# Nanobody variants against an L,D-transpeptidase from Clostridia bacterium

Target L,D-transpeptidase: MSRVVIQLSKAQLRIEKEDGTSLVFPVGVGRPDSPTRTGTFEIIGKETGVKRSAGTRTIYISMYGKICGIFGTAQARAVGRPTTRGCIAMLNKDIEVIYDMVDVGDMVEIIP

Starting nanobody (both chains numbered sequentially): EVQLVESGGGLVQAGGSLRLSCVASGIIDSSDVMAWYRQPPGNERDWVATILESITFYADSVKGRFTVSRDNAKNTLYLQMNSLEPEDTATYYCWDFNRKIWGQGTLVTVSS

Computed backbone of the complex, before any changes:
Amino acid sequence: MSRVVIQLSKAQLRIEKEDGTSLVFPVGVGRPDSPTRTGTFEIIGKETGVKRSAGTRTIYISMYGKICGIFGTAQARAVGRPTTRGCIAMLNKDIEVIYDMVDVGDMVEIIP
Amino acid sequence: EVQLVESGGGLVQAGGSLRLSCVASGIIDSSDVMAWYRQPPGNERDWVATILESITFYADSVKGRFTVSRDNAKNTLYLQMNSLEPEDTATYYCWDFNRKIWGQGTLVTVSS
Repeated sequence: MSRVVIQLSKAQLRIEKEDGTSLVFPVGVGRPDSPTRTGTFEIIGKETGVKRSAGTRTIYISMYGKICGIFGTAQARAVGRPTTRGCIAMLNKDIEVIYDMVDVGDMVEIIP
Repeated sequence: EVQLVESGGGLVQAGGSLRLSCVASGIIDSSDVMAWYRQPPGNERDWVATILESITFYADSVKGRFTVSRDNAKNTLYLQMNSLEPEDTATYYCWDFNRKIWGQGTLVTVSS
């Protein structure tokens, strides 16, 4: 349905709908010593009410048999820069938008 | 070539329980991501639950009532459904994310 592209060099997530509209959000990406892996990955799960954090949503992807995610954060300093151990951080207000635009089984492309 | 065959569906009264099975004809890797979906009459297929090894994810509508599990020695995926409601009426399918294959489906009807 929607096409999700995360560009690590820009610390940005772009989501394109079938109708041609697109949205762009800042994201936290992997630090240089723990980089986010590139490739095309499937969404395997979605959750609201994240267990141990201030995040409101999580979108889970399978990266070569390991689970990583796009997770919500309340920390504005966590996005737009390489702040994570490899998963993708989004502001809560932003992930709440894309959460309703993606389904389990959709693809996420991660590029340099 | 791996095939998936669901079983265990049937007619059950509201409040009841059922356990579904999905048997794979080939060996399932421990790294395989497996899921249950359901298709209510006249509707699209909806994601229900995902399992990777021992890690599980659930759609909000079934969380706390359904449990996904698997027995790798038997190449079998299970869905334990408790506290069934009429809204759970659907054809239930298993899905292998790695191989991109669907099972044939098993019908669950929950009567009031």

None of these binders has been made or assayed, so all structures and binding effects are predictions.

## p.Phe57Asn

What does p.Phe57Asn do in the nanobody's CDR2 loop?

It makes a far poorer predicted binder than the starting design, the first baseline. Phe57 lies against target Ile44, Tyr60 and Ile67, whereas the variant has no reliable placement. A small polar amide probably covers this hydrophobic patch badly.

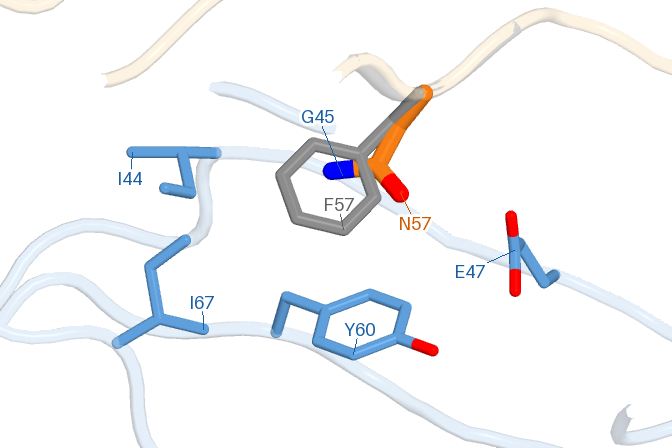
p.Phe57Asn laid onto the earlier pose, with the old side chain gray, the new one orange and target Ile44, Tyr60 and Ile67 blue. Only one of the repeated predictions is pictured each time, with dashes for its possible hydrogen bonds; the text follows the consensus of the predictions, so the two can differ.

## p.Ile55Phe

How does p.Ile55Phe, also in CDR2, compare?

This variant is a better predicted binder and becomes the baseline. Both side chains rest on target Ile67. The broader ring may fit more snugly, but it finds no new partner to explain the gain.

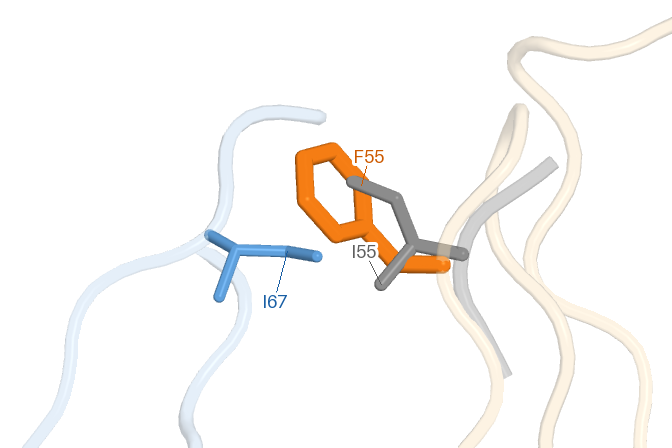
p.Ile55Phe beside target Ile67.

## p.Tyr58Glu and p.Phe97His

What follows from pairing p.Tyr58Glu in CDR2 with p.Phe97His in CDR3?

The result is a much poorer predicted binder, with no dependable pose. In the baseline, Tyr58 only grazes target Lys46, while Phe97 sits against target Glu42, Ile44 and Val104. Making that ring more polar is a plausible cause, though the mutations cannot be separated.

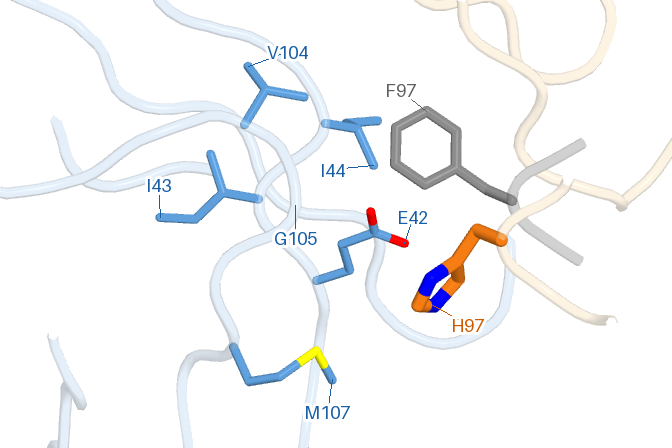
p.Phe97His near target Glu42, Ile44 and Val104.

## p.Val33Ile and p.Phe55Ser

→ Your objective
Pick every line containing the word "from" out of the material, and copy those lines.

→ Response to the exercise
# Nanobody variants against an L,D-transpeptidase from Clostridia bacterium
What follows from pairing p.Tyr58Glu in CDR2 with p.Phe97His in CDR3?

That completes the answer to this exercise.